## What to do:
Return each line below holding the string "Spirosoma".

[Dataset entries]
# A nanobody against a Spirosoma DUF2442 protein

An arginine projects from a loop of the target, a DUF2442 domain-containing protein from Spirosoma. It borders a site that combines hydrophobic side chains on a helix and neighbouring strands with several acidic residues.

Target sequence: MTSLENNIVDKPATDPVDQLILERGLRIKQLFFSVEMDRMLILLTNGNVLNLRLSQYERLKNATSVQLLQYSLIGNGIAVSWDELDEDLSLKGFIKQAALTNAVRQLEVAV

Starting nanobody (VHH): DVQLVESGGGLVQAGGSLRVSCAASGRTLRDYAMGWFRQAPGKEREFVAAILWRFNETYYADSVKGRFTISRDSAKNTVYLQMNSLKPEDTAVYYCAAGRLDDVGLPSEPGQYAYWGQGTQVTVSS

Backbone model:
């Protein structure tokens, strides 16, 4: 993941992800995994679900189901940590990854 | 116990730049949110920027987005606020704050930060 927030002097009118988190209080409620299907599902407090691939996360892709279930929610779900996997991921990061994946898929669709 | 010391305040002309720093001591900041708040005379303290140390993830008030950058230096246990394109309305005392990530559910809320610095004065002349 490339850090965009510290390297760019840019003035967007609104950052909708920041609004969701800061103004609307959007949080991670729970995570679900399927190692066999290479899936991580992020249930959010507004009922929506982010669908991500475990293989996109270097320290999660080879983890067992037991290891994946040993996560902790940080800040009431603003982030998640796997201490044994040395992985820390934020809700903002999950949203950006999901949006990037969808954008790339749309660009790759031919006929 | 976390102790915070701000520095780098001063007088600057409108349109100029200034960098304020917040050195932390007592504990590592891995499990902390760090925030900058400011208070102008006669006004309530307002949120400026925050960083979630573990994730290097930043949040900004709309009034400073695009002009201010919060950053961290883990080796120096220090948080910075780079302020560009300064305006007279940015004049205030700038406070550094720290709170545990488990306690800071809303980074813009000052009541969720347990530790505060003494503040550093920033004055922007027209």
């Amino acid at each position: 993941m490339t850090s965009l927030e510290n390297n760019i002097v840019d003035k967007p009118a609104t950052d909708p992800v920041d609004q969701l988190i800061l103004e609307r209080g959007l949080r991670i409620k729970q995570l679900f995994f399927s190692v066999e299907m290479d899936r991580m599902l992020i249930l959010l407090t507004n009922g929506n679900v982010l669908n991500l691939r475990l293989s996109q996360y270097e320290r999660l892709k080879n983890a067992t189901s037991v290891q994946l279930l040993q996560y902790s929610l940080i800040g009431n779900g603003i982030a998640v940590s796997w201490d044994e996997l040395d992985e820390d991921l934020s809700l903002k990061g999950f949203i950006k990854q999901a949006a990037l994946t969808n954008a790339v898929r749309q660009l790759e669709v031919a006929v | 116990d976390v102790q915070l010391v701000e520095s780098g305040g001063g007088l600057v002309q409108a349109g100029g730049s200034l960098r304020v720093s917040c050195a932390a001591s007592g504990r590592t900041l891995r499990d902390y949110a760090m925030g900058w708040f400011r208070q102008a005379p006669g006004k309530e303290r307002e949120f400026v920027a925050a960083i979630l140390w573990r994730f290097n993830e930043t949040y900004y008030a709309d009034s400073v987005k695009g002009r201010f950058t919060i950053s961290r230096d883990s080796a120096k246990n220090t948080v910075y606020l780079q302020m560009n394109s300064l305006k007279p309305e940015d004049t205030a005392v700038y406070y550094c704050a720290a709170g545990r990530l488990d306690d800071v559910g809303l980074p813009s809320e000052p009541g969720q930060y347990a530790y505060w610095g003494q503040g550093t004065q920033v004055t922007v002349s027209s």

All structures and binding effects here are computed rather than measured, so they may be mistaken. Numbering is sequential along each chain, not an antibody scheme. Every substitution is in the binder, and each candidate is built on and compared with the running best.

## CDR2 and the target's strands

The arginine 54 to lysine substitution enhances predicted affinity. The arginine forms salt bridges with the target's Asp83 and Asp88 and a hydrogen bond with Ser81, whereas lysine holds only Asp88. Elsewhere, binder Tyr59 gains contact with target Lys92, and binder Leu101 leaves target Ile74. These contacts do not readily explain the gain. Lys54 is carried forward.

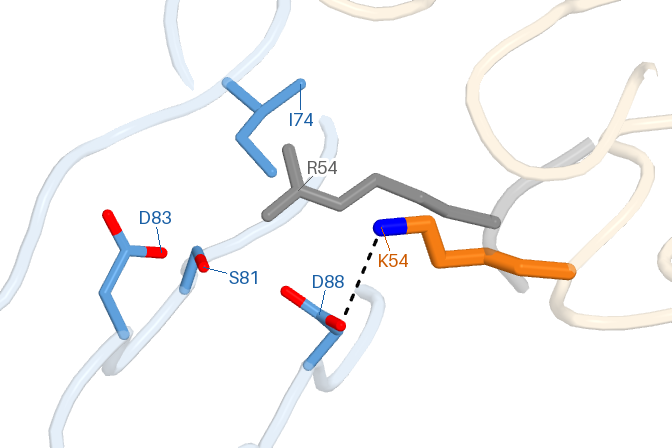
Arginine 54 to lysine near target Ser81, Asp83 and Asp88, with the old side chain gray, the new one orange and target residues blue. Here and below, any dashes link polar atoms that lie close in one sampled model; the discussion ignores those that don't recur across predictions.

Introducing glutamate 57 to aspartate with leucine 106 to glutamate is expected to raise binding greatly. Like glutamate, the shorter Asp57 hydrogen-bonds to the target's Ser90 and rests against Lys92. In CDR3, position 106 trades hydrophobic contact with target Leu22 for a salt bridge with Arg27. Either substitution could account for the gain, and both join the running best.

## Solution for this exercise:
# A nanobody against a Spirosoma DUF2442 protein
An arginine projects from a loop of the target, a DUF2442 domain-containing protein from Spirosoma. It borders a site that combines hydrophobic side chains on a helix and neighbouring strands with several acidic residues.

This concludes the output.